BEGIN

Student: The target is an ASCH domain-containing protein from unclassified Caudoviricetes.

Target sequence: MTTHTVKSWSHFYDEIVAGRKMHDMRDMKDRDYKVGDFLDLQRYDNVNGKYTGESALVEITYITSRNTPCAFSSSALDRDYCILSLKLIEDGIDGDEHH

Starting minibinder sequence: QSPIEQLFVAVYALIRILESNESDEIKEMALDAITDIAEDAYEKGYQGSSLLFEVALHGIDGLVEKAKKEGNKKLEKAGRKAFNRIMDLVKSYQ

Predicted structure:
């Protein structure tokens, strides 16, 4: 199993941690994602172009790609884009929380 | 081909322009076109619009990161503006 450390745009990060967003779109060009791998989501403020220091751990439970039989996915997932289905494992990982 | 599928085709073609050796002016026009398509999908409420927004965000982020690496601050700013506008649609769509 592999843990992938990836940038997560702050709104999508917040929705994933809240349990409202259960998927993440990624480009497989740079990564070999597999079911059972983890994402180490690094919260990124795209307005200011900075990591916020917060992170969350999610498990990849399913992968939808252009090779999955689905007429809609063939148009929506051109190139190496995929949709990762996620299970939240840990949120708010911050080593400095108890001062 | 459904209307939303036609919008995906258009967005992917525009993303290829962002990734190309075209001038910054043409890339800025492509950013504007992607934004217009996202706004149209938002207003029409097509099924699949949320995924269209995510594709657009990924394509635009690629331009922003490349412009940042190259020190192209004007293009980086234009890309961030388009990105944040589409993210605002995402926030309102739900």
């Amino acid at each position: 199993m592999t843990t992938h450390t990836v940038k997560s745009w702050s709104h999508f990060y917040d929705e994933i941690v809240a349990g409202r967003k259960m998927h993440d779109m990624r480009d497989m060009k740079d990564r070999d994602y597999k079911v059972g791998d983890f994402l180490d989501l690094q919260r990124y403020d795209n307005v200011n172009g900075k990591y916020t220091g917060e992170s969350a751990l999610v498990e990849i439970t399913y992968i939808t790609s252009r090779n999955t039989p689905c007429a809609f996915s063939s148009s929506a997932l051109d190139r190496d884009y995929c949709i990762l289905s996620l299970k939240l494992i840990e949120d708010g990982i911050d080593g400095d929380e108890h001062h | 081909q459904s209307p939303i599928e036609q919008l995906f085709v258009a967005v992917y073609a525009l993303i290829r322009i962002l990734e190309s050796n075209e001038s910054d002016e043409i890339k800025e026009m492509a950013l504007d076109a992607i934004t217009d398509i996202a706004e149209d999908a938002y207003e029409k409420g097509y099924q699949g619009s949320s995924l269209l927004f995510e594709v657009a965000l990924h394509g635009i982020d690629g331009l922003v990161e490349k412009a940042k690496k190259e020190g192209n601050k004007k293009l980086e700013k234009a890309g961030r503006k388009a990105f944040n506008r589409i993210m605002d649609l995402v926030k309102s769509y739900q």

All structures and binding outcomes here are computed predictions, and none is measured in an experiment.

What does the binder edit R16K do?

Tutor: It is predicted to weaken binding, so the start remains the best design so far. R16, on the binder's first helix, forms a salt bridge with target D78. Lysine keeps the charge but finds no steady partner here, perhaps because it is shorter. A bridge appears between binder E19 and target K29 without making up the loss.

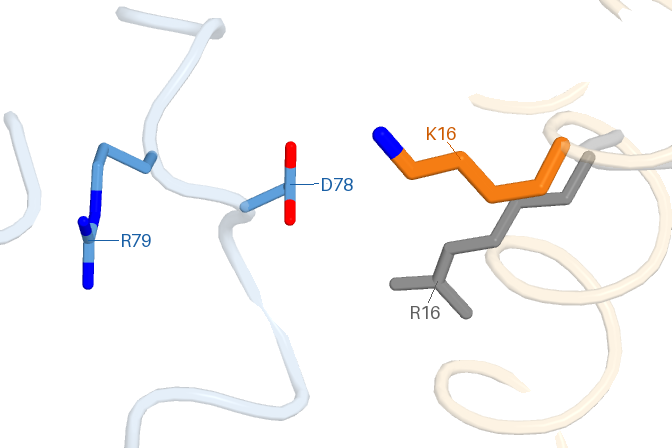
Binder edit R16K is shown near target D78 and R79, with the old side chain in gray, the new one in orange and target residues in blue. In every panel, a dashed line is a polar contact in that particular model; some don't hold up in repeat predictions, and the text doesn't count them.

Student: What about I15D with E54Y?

END

Omitting all pictures, copy the preceding entries without any alteration.

Student: The target is an ASCH domain-containing protein from unclassified Caudoviricetes.

Target sequence: MTTHTVKSWSHFYDEIVAGRKMHDMRDMKDRDYKVGDFLDLQRYDNVNGKYTGESALVEITYITSRNTPCAFSSSALDRDYCILSLKLIEDGIDGDEHH

Starting minibinder sequence: QSPIEQLFVAVYALIRILESNESDEIKEMALDAITDIAEDAYEKGYQGSSLLFEVALHGIDGLVEKAKKEGNKKLEKAGRKAFNRIMDLVKSYQ

Predicted structure:
């Protein structure tokens, strides 16, 4: 199993941690994602172009790609884009929380 | 081909322009076109619009990161503006 450390745009990060967003779109060009791998989501403020220091751990439970039989996915997932289905494992990982 | 599928085709073609050796002016026009398509999908409420927004965000982020690496601050700013506008649609769509 592999843990992938990836940038997560702050709104999508917040929705994933809240349990409202259960998927993440990624480009497989740079990564070999597999079911059972983890994402180490690094919260990124795209307005200011900075990591916020917060992170969350999610498990990849399913992968939808252009090779999955689905007429809609063939148009929506051109190139190496995929949709990762996620299970939240840990949120708010911050080593400095108890001062 | 459904209307939303036609919008995906258009967005992917525009993303290829962002990734190309075209001038910054043409890339800025492509950013504007992607934004217009996202706004149209938002207003029409097509099924699949949320995924269209995510594709657009990924394509635009690629331009922003490349412009940042190259020190192209004007293009980086234009890309961030388009990105944040589409993210605002995402926030309102739900």
């Amino acid at each position: 199993m592999t843990t992938h450390t990836v940038k997560s745009w702050s709104h999508f990060y917040d929705e994933i941690v809240a349990g409202r967003k259960m998927h993440d779109m990624r480009d497989m060009k740079d990564r070999d994602y597999k079911v059972g791998d983890f994402l180490d989501l690094q919260r990124y403020d795209n307005v200011n172009g900075k990591y916020t220091g917060e992170s969350a751990l999610v498990e990849i439970t399913y992968i939808t790609s252009r090779n999955t039989p689905c007429a809609f996915s063939s148009s929506a997932l051109d190139r190496d884009y995929c949709i990762l289905s996620l299970k939240l494992i840990e949120d708010g990982i911050d080593g400095d929380e108890h001062h | 081909q459904s209307p939303i599928e036609q919008l995906f085709v258009a967005v992917y073609a525009l993303i290829r322009i962002l990734e190309s050796n075209e001038s910054d002016e043409i890339k800025e026009m492509a950013l504007d076109a992607i934004t217009d398509i996202a706004e149209d999908a938002y207003e029409k409420g097509y099924q699949g619009s949320s995924l269209l927004f995510e594709v657009a965000l990924h394509g635009i982020d690629g331009l922003v990161e490349k412009a940042k690496k190259e020190g192209n601050k004007k293009l980086e700013k234009a890309g961030r503006k388009a990105f944040n506008r589409i993210m605002d649609l995402v926030k309102s769509y739900q």

All structures and binding outcomes here are computed predictions, and none is measured in an experiment.

What does the binder edit R16K do?

Tutor: It is predicted to weaken binding, so the start remains the best design so far. R16, on the binder's first helix, forms a salt bridge with target D78. Lysine keeps the charge but finds no steady partner here, perhaps because it is shorter. A bridge appears between binder E19 and target K29 without making up the loss.

Binder edit R16K is shown near target D78 and R79, with the old side chain in gray, the new one in orange and target residues in blue. In every panel, a dashed line is a polar contact in that particular model; some don't hold up in repeat predictions, and the text doesn't count them.

Student: What about I15D with E54Y?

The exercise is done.